Comments like these lift us up and dash us down. They make us smile, cry, and go through a whole range of emotions. I love getting a nice comment on my hair or outfit, because it makes me feel likable. Especially on blogging, you want to know people are reading and liking your blog, your words. Can you relate?
Our pastor recently preached a sermon in Galatians. One of the verses was Galatians 1:10.
Am I now trying to win the approval of human beings, or of God? Or am I trying to please people? If I were still trying to please people, I would not be a servant of Christ.
Galatians 1:10
Of course, in this verse Paul is talking about how the Galatians were deserting the Gospel, and telling them to get back to it. But still, this is a valuable verse for us. I'll bet Paul didn't care much if people liked him and his beliefs, in fact he got a lot of rejection and disapproval. He didn't care what people thought about him, but God. And that's how we should be. It's so hard, though, not to care what others think of you!

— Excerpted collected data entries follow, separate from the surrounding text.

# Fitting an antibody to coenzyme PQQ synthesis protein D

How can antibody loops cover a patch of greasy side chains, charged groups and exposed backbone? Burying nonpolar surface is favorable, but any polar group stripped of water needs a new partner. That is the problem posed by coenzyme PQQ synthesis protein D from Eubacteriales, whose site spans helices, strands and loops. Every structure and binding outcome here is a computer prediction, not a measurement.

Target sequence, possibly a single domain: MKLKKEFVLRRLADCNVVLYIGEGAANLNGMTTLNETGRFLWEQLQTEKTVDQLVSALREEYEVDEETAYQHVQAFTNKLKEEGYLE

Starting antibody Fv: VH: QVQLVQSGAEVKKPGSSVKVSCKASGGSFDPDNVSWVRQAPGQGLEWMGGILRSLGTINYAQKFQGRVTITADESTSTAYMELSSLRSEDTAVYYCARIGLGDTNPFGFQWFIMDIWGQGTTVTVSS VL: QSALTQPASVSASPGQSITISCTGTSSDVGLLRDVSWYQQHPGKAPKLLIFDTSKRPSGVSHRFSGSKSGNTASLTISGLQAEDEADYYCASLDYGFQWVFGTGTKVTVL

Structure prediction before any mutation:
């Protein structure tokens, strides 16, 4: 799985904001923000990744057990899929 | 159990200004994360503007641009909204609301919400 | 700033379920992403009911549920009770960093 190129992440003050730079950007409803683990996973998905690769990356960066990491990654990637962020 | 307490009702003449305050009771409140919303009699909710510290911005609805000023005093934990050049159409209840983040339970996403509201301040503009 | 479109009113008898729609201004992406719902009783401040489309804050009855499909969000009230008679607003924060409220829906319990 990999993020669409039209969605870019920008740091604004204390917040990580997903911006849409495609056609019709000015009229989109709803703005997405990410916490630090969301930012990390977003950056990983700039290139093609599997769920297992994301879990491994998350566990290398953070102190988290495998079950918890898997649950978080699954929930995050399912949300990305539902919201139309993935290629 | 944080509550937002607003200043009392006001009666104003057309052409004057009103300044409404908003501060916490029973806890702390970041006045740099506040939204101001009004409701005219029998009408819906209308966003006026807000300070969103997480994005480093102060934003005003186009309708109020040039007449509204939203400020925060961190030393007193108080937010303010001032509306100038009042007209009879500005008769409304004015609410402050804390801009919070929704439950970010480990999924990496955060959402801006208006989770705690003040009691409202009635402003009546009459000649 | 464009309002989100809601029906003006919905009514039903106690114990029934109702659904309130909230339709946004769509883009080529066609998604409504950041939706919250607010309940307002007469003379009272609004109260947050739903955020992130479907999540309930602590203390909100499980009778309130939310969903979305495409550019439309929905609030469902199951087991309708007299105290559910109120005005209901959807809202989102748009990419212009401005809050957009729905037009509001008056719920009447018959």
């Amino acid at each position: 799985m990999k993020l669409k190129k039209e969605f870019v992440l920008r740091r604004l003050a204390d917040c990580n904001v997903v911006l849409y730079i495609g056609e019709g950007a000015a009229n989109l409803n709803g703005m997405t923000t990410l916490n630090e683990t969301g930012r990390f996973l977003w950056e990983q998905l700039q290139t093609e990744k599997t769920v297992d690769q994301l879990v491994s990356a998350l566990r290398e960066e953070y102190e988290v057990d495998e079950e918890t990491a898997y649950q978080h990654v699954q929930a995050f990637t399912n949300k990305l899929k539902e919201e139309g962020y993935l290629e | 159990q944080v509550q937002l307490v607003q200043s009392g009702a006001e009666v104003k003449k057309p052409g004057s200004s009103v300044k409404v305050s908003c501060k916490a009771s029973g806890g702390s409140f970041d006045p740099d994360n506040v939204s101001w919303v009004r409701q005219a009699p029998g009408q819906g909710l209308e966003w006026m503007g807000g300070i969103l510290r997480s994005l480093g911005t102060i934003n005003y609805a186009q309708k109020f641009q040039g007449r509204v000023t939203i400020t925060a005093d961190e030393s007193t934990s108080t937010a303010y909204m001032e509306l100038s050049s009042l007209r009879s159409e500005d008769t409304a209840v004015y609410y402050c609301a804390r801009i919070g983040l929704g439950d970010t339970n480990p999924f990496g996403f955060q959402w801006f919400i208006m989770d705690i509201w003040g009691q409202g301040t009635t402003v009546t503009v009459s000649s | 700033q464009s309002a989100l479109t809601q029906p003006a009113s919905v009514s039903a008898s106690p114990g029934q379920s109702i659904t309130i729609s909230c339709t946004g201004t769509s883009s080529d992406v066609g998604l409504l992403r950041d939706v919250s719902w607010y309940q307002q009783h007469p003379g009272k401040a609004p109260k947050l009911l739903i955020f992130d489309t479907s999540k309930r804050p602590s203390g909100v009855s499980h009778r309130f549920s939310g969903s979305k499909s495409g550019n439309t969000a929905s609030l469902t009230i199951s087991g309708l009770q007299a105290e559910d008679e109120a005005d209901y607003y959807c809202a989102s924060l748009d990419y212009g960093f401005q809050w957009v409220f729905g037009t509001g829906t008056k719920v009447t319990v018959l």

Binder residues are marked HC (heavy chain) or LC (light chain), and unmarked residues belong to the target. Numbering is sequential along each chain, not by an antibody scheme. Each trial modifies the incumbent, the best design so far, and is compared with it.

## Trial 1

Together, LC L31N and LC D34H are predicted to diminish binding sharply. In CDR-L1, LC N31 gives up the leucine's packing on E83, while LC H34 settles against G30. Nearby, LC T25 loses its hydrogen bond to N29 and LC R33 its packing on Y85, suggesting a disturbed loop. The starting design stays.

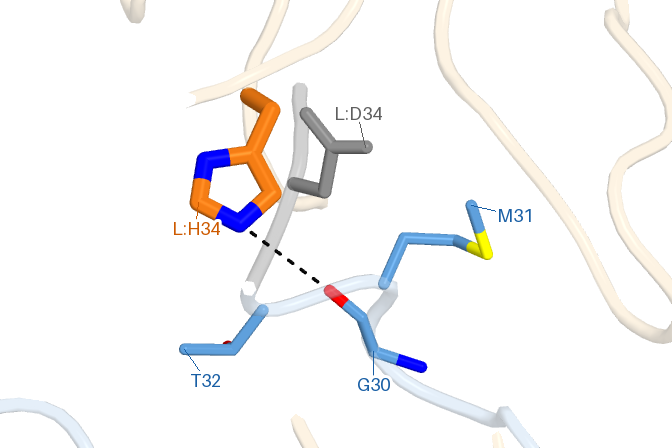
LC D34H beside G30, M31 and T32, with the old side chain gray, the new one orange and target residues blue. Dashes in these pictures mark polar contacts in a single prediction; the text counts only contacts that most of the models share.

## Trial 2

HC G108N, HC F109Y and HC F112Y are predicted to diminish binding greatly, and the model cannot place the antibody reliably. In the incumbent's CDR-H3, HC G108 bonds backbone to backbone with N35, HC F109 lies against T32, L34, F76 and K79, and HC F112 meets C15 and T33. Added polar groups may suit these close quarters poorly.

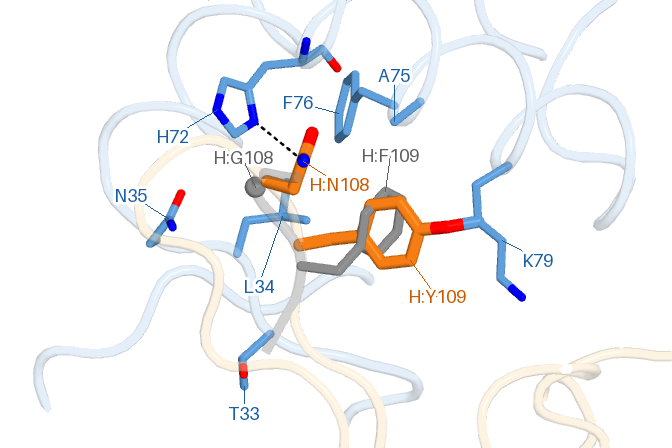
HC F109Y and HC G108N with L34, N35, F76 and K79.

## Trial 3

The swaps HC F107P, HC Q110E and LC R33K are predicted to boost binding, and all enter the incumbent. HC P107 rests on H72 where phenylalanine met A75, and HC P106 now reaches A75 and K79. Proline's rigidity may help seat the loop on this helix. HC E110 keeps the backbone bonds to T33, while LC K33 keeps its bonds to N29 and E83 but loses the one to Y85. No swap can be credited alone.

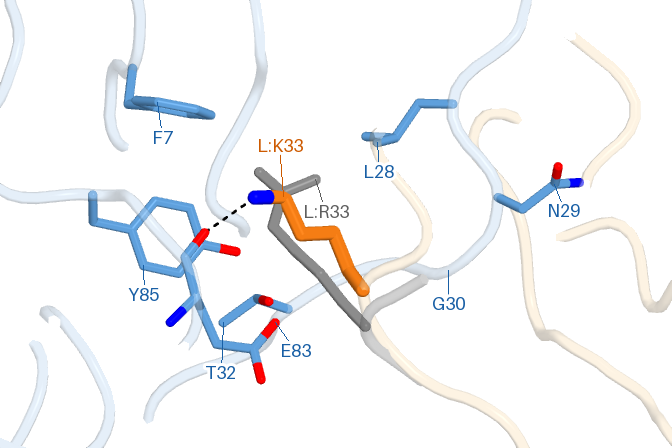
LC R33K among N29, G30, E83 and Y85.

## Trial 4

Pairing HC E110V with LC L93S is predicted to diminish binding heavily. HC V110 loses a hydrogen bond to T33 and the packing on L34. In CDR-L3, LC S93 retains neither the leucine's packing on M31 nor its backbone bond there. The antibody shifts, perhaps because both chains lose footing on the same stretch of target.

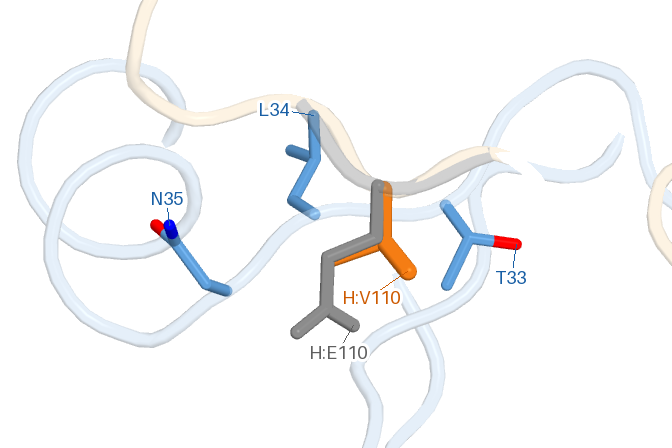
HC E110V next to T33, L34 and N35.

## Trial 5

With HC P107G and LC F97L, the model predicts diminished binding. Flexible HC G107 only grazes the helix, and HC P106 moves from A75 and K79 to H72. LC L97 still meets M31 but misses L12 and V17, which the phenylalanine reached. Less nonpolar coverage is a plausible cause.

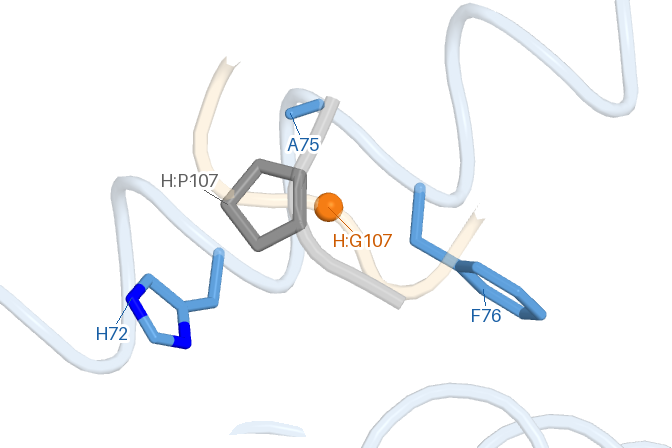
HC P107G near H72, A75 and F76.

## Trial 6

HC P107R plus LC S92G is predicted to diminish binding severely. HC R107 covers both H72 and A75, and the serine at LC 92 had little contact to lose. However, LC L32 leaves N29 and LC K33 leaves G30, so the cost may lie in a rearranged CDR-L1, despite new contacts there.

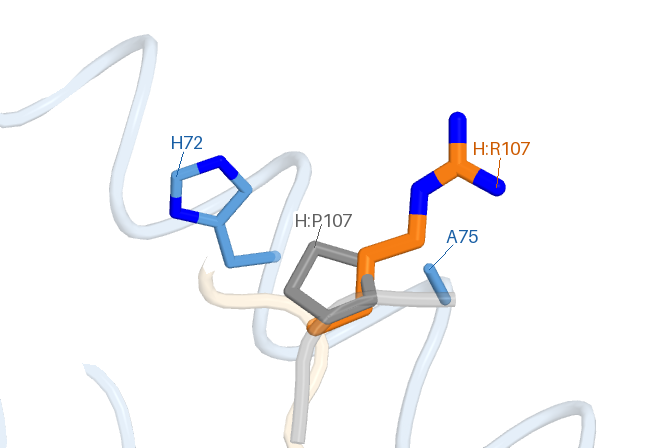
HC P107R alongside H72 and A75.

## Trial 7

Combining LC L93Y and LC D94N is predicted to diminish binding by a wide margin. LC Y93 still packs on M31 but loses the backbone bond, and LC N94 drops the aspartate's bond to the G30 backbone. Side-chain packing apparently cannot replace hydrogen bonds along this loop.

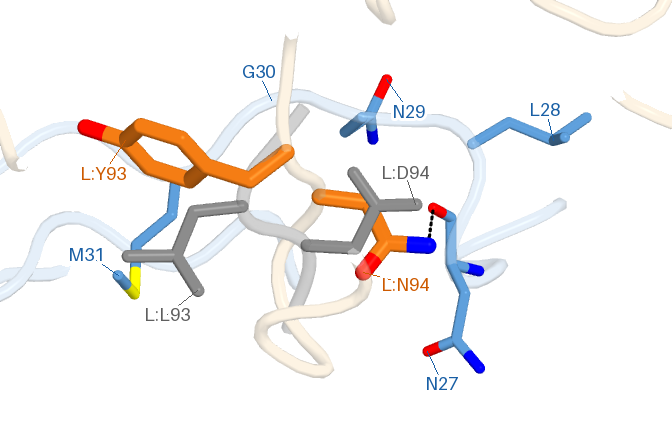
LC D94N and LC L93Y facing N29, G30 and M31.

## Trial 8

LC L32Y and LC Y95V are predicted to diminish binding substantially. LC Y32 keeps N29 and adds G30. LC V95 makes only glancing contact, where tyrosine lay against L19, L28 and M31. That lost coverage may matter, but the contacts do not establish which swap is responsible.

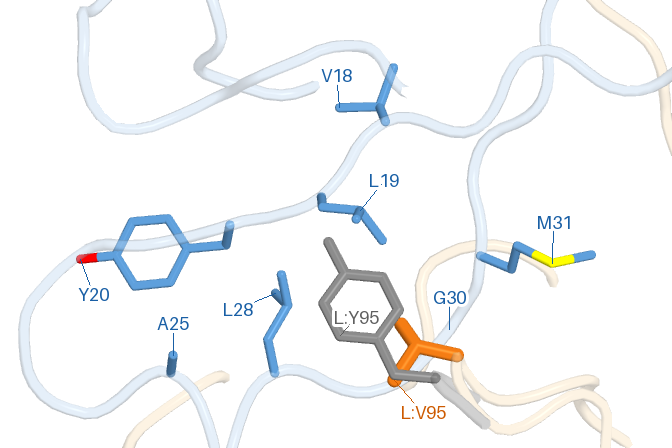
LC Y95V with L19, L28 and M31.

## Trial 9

Even so, we should be thinking about what God thinks of us. We should ask Him to help us not to care what others think. Instead of, "I wonder if everyone liked the outfit I had on?", we should ask, "I wonder how I can please God today?"
Your thoughts?
Grace be with you,
Abby :D
3 comments:
Love it!
It's true. Getting a compliment is a really wonderful thing. But over time, I've realized that it can be even more wonderful giving them to people instead of getting them. Making people smile and feel happy on the inside is a blessing to you and to them.
Nice post. Wise words.
Hi Abby! I can totally relate! I know that when I was younger I always wanted people's approval of me. If I didn't have it I felt like I didn't matter that much. What I never realized until I grew up was that I do matter and God loves me, that should be enough. I've always loved having friends, but one thing I've learned is Christ is the ultimate friend anyone could ever have. I should be more focused on what He thinks of me than what everyone else thinks. If Christ approves and one of my "friends" doesn't, I shouldn't be ashamed of that. (:
Thanks for sharing that!
God bless,
Eldarwen
Kismint~ That's definitely true. Thanks!
Eldarwen- That's true, too. I used to really feel like I need approval from my friends too. Thanks for commenting!